Alan araştırması ve literatür tarama süreçleri neticesinde elde ettiğimiz sonuçlar, Fatma Ana’nın adının genellikle, ana ve bacıların hizmetlerine karşılık verilen gülbanklarda geçtiği yönündedir. Ritüel bağlamlarına göre değişiklik göstermekle birlikte, özellikle son yıllarda genellikle bacılar tarafından görülen car, sofra gibi hizmetlere karşılık verilen gülbanklarda Fatma Ana’nın adına yer verilerek, hizmet gören bacılara dua edilir. Aşağıdaki lokma gülbangı, lokma hizmeti gören bacıları dualamak üzere verilmiş bir gülbank örneğidir. Gülbankta, Alevi-Bektaşi inanç ve kültür evreninin tarihî bağlamda önem arz eden kadın figürlerine yer verilmiştir:
“Allah, Allah! Hizmetleri kabul, muratları hâsıl ola. Hak, Muhammed, Ali isteğini vere. Durdukları dârdan, geldikleri yoldan, yaptıkları hizmetten, kestikleri kurbandan şefaat gele. Fatma-tül Zehra’nın, Zeynep Bacı’nın, Kadıncık Ana’nın hayır himmeti, bereketi üzerlerinize hazır ve nazır ola. Gerçeğe Hü, mümine ya Ali!” (KK10)

Hz. Hasan ve Hz. Hüseyin
Hz. Hasan ve Hz. Hüseyin, Alevi-Bektaşi teolojisindeki önemlerine paralel olarak gülbank metinlerinde sıkça yer verilen tarihî-dinî figürler arasında yer alır. Hz. Hasan ve Hz. Hüseyin, İslam dininin peygamberi Hz. Muhammed’in torunlarıdır. Anneleri, Hz. Fatma, babaları ise Hz. Ali’dir. Hz. Hasan ve Hz. Hüseyin, Kerbela’da şehit edilmiştir.

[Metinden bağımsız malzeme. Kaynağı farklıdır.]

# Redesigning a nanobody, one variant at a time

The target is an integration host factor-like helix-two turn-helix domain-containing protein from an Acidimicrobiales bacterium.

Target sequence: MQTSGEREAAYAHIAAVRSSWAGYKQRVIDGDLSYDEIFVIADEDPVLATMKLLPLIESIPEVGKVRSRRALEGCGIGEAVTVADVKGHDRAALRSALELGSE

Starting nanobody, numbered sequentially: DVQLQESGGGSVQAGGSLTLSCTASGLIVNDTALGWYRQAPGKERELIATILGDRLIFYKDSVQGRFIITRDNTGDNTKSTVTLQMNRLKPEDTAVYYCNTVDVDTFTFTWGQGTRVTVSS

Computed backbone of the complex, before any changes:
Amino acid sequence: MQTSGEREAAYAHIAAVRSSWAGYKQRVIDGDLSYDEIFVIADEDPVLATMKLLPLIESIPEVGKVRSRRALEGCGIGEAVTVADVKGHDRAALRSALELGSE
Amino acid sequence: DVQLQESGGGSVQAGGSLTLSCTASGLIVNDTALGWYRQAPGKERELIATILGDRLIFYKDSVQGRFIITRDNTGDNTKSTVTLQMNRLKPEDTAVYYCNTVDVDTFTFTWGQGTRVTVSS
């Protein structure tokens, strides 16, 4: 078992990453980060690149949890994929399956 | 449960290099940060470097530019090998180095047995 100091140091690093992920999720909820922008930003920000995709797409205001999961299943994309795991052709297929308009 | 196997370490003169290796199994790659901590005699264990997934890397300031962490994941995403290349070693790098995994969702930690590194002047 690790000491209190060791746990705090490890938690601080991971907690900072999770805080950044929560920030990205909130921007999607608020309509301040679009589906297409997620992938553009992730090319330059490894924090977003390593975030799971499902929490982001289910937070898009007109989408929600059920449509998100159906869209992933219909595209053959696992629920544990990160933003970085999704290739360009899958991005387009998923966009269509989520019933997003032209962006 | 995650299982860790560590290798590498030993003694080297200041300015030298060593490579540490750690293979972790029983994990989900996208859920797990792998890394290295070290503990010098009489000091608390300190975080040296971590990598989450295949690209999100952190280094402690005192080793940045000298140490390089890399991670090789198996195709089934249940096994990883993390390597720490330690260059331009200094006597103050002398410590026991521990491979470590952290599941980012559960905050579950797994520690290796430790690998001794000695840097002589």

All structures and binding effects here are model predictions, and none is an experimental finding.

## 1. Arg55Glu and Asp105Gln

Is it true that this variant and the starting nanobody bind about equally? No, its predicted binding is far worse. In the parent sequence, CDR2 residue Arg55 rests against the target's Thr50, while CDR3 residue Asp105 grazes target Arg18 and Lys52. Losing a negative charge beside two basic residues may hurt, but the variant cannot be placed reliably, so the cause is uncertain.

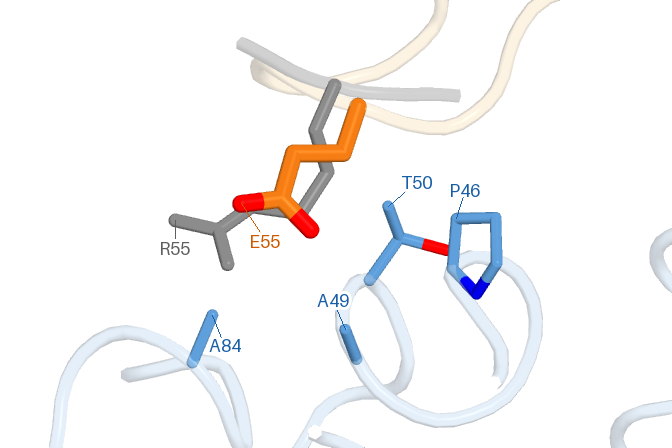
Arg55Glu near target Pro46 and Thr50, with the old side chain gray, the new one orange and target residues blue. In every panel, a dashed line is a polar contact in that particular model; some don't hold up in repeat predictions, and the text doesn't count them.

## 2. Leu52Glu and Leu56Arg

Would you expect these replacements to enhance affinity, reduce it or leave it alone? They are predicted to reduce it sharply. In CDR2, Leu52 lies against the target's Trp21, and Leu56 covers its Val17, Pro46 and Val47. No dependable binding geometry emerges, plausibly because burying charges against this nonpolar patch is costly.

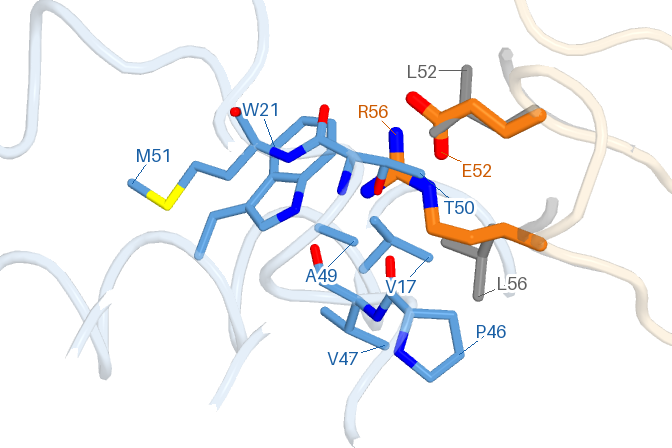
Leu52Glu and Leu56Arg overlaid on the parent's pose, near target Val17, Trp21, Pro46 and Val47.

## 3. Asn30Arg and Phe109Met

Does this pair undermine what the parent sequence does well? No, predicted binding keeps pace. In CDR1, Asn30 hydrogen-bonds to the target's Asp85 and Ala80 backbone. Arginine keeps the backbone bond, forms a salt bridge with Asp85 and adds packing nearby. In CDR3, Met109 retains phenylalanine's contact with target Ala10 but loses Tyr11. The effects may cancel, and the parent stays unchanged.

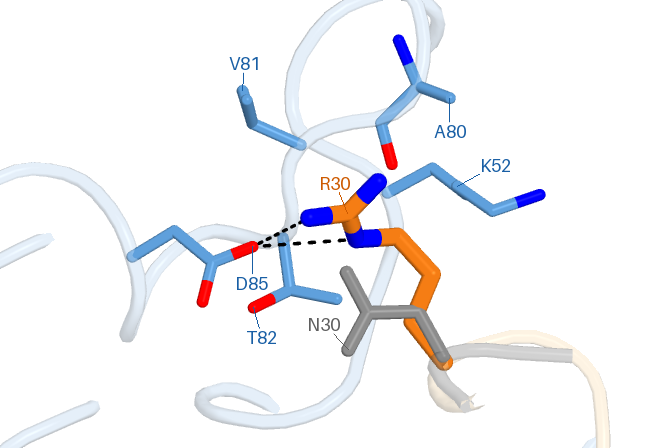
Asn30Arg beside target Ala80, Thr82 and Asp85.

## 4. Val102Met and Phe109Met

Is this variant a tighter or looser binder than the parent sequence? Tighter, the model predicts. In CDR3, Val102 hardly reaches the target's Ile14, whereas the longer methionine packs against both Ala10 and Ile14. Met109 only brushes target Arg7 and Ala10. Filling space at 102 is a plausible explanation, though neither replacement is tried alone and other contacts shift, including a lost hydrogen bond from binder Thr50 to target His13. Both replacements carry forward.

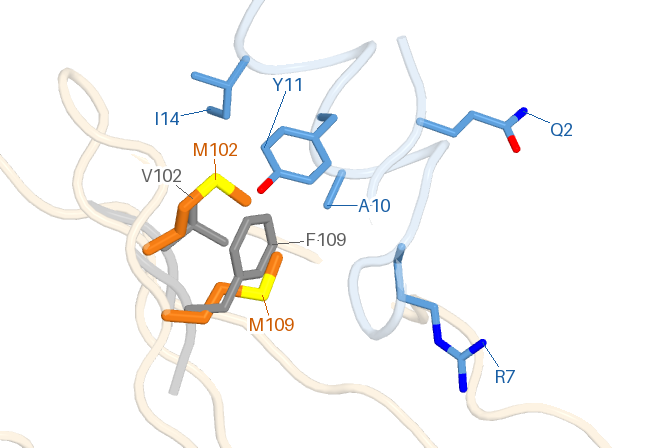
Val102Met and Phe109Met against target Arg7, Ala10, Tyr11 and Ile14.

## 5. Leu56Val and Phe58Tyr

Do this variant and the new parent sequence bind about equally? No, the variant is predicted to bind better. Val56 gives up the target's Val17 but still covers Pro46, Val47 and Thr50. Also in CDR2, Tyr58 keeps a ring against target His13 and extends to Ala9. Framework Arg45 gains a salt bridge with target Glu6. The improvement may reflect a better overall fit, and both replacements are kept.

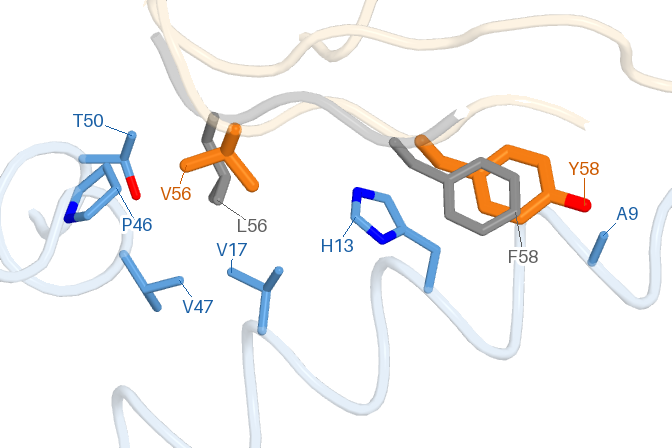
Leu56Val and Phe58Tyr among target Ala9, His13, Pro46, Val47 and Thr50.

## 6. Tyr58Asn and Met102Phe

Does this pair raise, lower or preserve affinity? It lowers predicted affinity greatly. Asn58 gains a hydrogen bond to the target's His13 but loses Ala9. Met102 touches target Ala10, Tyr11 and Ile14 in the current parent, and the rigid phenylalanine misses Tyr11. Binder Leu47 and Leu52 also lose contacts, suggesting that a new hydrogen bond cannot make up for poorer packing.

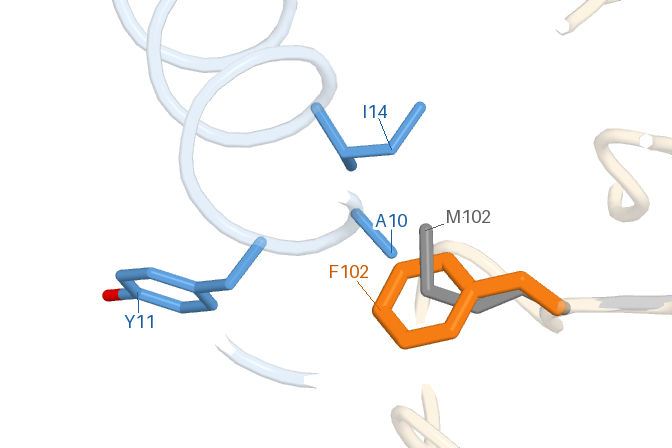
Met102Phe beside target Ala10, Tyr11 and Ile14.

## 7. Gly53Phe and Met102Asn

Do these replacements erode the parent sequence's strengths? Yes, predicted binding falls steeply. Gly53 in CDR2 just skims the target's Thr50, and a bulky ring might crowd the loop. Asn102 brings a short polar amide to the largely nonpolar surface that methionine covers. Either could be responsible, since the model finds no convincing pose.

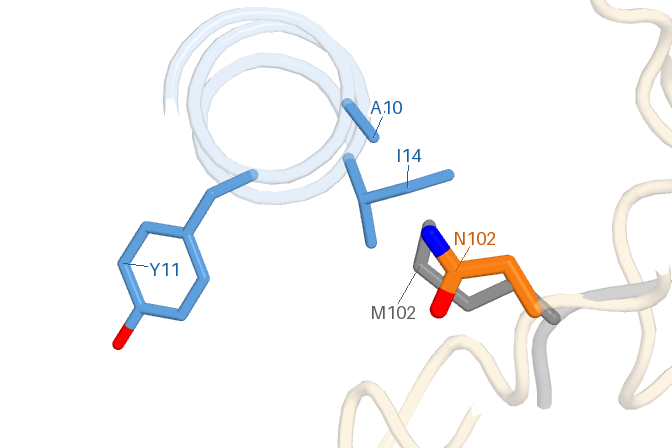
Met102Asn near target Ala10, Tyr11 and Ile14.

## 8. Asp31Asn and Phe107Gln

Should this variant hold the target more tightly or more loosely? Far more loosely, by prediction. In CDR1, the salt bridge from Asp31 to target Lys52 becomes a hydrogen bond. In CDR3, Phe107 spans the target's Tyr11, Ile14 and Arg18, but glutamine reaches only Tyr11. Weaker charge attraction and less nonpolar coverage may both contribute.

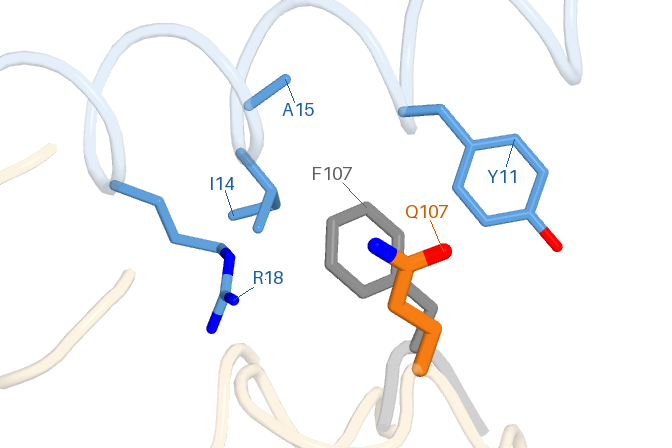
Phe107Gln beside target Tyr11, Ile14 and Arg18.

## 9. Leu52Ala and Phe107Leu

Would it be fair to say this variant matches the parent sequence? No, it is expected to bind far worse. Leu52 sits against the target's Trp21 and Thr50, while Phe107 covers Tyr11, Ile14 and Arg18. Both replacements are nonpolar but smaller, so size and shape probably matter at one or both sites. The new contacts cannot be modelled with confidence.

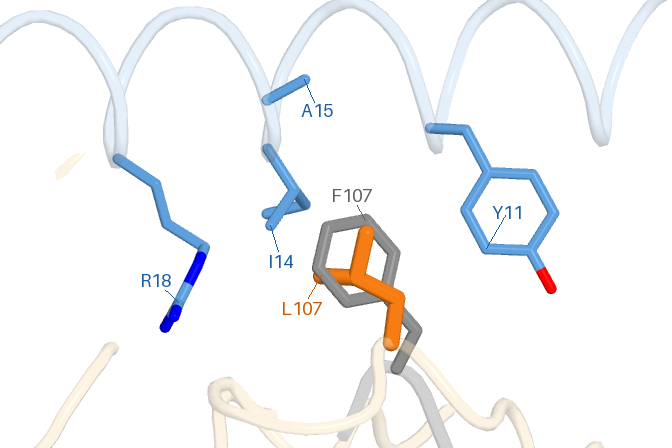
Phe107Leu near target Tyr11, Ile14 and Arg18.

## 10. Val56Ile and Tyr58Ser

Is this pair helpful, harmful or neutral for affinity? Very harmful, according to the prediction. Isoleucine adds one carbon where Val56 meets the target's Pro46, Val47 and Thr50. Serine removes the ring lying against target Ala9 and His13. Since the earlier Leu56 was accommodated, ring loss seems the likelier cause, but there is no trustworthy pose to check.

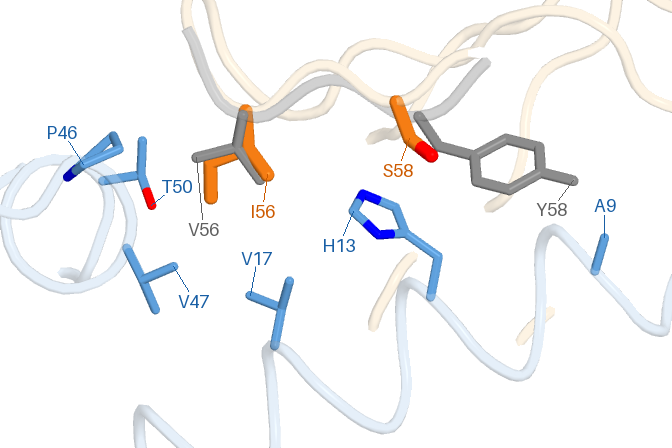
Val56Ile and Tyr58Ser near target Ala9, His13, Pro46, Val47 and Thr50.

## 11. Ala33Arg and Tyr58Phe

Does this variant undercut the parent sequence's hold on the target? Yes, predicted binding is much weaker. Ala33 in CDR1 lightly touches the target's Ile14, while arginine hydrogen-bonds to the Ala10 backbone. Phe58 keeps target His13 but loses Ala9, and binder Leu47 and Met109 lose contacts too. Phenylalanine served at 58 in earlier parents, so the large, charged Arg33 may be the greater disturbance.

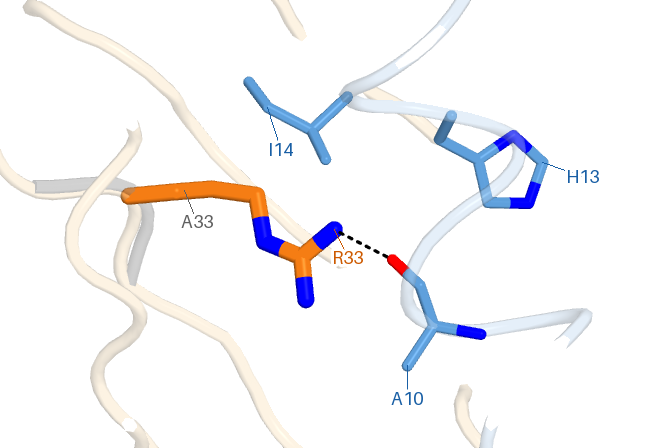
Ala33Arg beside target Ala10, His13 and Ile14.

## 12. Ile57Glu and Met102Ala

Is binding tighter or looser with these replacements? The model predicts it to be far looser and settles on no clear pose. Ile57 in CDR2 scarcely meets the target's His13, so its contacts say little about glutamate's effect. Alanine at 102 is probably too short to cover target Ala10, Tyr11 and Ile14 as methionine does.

Alevi-Bektaşi inancı bağlamında, bu iki figür, “İmam Hasan” ve “İmam Hüseyin” olarak anılır; yine diğer dinî şahsiyetlerde olduğu gibi, onların da isimlerinin başına “hazret” ifadesi eklenmez. Alevi-Bektaşi gülbanklarında Hasan ve Hüseyin’in “Şah Hasan” ve “Şah Hüseyin” şeklinde anıldığı örnekler de mevcuttur. Söz konusu iki isim, özellikle de İmam Hüseyin, Muharrem ayı ritüelleri bağlamında çok daha yoğun biçimde anılır. İmam Hasan ve İmam Hüseyin, Alevi-Bektaşilerin kolektif belleğinde Kerbela olayına ilişkin temel kodlamalarda mazlum sıfatı ile yer tutan ve bu şekilde anılan figürlerdir. Gülbanklarda yer alma biçimleri de kolektif bellekteki temsillerine paraleldir.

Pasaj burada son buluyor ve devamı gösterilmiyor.